+++ Recorded information

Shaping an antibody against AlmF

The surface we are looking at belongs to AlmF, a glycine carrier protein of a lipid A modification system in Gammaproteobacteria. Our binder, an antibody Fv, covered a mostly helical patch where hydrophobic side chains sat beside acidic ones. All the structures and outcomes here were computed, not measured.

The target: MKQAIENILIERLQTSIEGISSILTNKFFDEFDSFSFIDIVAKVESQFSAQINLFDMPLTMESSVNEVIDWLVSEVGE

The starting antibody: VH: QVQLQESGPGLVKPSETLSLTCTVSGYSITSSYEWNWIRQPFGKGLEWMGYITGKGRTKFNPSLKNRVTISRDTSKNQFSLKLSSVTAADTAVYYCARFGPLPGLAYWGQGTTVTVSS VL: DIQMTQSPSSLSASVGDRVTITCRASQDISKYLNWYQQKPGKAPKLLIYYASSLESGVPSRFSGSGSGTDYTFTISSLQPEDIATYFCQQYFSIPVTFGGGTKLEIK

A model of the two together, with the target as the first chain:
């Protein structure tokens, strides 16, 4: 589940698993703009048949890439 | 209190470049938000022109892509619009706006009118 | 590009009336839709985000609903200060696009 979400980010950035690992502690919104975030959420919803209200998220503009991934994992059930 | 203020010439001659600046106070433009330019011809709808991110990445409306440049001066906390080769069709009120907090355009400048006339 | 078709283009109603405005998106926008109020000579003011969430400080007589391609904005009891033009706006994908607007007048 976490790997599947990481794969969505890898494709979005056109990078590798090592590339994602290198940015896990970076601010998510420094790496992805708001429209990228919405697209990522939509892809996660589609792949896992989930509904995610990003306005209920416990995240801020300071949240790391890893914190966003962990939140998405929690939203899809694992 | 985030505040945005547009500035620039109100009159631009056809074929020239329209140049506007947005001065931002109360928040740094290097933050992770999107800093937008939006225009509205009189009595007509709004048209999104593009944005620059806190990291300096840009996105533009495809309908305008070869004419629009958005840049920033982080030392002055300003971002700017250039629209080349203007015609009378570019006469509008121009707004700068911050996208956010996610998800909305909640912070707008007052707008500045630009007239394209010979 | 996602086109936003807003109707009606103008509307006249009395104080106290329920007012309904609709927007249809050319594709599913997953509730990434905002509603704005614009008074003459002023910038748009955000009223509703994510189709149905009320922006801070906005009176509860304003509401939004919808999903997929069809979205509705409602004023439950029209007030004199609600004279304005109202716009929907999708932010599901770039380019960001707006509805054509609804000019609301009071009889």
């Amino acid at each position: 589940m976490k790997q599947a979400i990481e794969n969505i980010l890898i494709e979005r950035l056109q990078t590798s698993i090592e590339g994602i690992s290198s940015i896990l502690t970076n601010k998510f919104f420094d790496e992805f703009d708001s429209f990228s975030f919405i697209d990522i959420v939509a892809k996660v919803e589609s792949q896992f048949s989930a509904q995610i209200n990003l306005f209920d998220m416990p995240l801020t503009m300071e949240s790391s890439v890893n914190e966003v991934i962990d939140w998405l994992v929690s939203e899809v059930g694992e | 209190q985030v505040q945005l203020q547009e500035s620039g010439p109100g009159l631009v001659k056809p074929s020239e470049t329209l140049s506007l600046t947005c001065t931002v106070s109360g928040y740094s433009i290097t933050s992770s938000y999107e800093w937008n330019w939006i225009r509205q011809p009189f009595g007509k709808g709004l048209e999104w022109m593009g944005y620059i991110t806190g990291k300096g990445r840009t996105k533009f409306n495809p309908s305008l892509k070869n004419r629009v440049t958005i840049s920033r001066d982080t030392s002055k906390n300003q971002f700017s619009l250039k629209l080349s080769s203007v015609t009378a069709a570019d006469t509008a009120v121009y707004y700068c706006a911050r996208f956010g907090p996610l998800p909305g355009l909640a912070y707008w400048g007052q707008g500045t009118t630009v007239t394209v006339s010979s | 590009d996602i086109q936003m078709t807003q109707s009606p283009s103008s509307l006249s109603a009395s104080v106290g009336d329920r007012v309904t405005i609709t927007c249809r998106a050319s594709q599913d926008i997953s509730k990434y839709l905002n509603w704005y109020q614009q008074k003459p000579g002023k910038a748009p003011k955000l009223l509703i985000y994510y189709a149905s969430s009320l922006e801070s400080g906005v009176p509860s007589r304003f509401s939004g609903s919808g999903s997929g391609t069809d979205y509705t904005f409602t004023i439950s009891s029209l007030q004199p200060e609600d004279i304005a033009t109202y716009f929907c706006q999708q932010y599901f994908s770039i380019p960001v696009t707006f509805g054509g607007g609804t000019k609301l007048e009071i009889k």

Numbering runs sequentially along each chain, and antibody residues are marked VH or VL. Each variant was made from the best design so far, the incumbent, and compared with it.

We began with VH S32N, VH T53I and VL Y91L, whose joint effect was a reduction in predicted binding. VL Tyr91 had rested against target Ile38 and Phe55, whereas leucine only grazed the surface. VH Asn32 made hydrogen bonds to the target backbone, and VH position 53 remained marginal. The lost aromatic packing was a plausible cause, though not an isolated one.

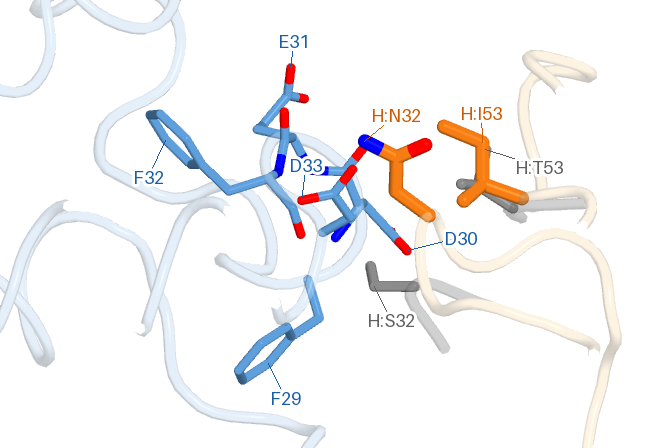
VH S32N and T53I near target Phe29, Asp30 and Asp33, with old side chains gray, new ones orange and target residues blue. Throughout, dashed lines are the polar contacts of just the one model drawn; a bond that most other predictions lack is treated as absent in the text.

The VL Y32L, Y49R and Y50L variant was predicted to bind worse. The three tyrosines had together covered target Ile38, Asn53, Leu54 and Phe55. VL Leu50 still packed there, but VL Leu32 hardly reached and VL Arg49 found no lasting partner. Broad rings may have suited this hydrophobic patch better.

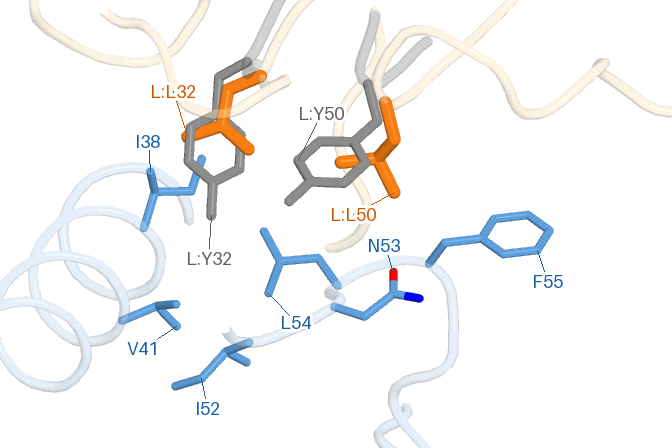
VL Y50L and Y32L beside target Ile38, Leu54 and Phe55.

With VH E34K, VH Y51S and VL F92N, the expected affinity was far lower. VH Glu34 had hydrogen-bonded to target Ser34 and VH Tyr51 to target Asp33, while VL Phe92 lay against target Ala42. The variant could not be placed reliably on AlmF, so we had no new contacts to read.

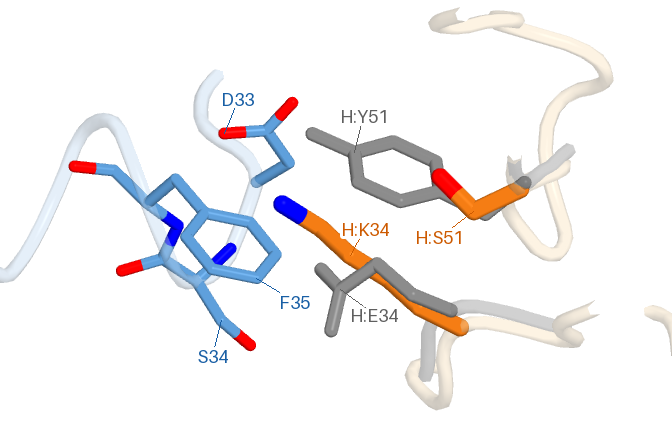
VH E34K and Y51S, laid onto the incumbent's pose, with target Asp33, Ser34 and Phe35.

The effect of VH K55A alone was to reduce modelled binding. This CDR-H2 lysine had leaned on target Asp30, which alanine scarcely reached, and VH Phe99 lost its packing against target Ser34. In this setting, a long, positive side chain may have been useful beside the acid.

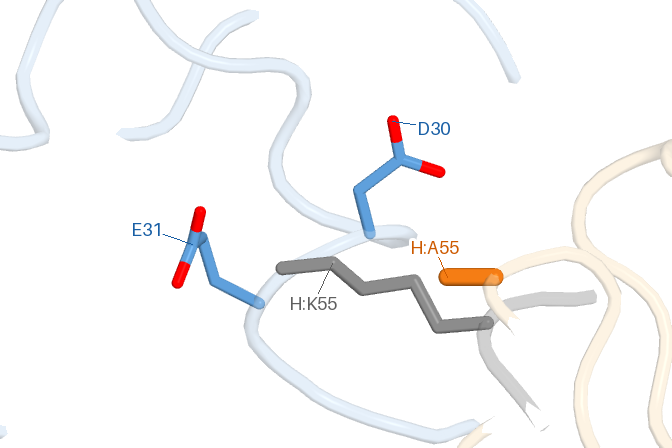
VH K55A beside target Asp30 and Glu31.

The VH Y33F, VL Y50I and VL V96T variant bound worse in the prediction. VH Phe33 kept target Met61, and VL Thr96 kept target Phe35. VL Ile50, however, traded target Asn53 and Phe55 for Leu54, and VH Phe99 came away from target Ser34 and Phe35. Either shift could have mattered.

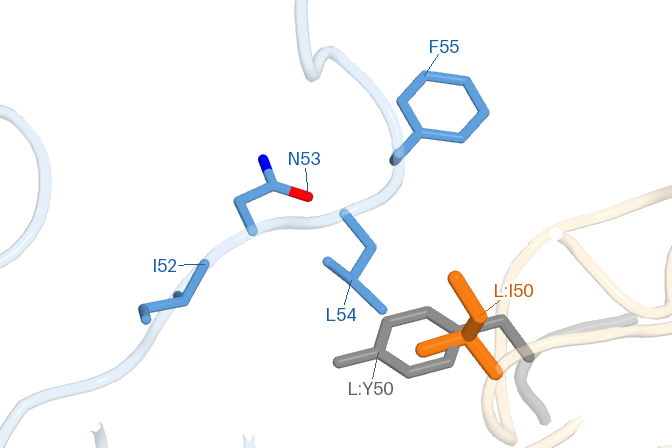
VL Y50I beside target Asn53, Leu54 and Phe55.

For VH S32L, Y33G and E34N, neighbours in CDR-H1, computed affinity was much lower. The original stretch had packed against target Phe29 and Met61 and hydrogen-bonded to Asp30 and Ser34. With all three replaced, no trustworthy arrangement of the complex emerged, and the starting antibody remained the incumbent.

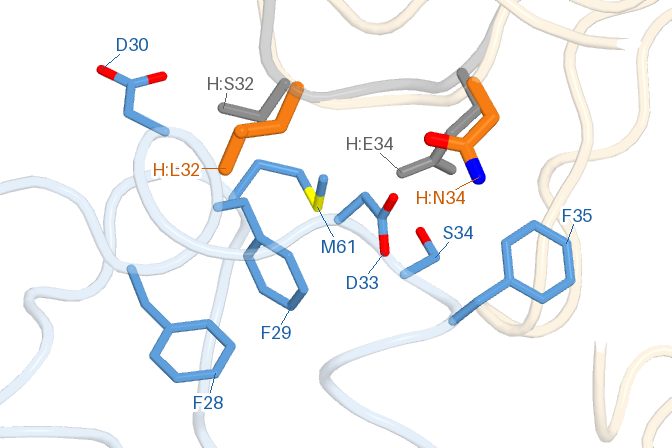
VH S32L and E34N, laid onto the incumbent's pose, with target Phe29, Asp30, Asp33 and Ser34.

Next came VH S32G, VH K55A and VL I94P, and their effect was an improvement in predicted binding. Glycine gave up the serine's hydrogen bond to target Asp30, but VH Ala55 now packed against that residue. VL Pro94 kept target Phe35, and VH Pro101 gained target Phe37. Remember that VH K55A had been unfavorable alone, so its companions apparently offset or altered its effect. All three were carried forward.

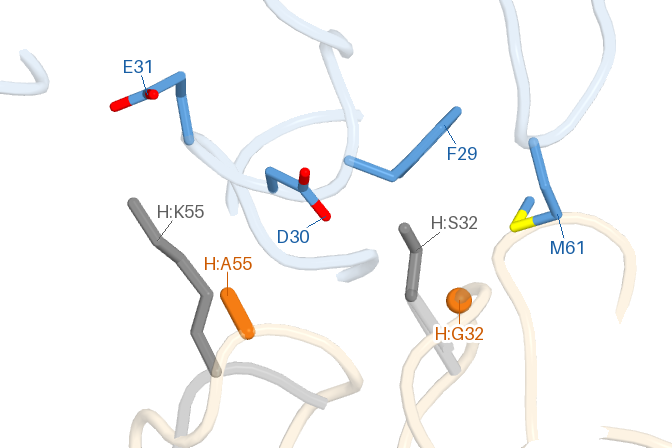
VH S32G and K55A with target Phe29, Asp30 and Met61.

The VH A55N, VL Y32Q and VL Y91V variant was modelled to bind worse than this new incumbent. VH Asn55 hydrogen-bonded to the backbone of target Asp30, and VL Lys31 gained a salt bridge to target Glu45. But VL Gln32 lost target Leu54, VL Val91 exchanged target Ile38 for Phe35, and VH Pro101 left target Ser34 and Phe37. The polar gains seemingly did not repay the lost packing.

++++++
+++ Recorded information

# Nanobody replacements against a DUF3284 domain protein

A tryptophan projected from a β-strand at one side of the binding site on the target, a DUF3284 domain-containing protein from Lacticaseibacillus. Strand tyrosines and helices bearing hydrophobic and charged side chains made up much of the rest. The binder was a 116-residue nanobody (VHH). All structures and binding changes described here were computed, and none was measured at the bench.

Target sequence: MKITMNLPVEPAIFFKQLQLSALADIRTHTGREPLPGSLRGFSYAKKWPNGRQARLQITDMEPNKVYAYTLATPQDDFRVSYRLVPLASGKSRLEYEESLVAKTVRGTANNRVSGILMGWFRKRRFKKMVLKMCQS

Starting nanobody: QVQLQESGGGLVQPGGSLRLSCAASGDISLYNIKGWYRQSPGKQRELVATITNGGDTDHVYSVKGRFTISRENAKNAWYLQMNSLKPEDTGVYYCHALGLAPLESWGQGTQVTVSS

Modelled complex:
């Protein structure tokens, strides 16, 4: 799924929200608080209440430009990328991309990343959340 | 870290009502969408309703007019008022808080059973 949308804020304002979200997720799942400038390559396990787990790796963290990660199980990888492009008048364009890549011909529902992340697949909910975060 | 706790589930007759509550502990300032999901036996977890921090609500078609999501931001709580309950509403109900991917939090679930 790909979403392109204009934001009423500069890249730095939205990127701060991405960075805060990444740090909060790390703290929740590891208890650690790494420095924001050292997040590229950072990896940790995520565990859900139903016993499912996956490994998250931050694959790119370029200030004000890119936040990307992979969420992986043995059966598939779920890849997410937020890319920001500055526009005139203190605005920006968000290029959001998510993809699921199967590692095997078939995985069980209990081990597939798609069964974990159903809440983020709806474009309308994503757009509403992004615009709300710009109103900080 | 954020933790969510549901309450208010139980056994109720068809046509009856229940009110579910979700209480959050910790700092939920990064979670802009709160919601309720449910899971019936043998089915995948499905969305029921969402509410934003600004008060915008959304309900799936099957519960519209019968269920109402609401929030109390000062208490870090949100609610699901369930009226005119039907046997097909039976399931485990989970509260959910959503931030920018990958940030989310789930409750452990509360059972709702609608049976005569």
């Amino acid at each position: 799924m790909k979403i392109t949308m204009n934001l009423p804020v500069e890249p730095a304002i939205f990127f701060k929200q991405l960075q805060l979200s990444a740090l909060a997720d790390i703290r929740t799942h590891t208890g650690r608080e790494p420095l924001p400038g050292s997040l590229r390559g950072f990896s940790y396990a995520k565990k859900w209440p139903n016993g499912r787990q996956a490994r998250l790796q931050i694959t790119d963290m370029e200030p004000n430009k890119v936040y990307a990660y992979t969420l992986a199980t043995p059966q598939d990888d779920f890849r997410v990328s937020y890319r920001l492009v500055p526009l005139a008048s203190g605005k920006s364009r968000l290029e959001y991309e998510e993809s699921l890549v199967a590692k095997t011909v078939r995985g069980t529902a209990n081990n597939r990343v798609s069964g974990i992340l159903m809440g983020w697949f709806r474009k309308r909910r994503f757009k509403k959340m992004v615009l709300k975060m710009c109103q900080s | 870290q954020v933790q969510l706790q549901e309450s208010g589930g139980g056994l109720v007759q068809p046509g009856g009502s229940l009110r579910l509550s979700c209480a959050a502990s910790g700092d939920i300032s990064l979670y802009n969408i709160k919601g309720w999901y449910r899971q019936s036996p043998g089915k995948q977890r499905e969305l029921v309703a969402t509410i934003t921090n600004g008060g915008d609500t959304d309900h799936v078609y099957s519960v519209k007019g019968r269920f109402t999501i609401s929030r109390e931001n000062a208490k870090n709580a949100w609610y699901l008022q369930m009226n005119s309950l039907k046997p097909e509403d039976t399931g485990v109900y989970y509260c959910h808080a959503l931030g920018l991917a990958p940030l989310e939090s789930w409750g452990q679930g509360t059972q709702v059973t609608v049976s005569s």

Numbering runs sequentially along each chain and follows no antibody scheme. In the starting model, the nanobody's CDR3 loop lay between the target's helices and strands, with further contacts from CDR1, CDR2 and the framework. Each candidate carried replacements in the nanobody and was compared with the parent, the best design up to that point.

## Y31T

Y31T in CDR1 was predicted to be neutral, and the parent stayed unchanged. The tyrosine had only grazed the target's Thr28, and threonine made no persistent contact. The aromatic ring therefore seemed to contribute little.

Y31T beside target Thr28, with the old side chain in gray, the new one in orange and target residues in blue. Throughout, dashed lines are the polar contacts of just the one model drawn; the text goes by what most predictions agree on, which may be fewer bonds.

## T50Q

++++++

## To do
Your answer should be one number, the count of lines in the entries holding the string "design".

## Solution to this exercise
2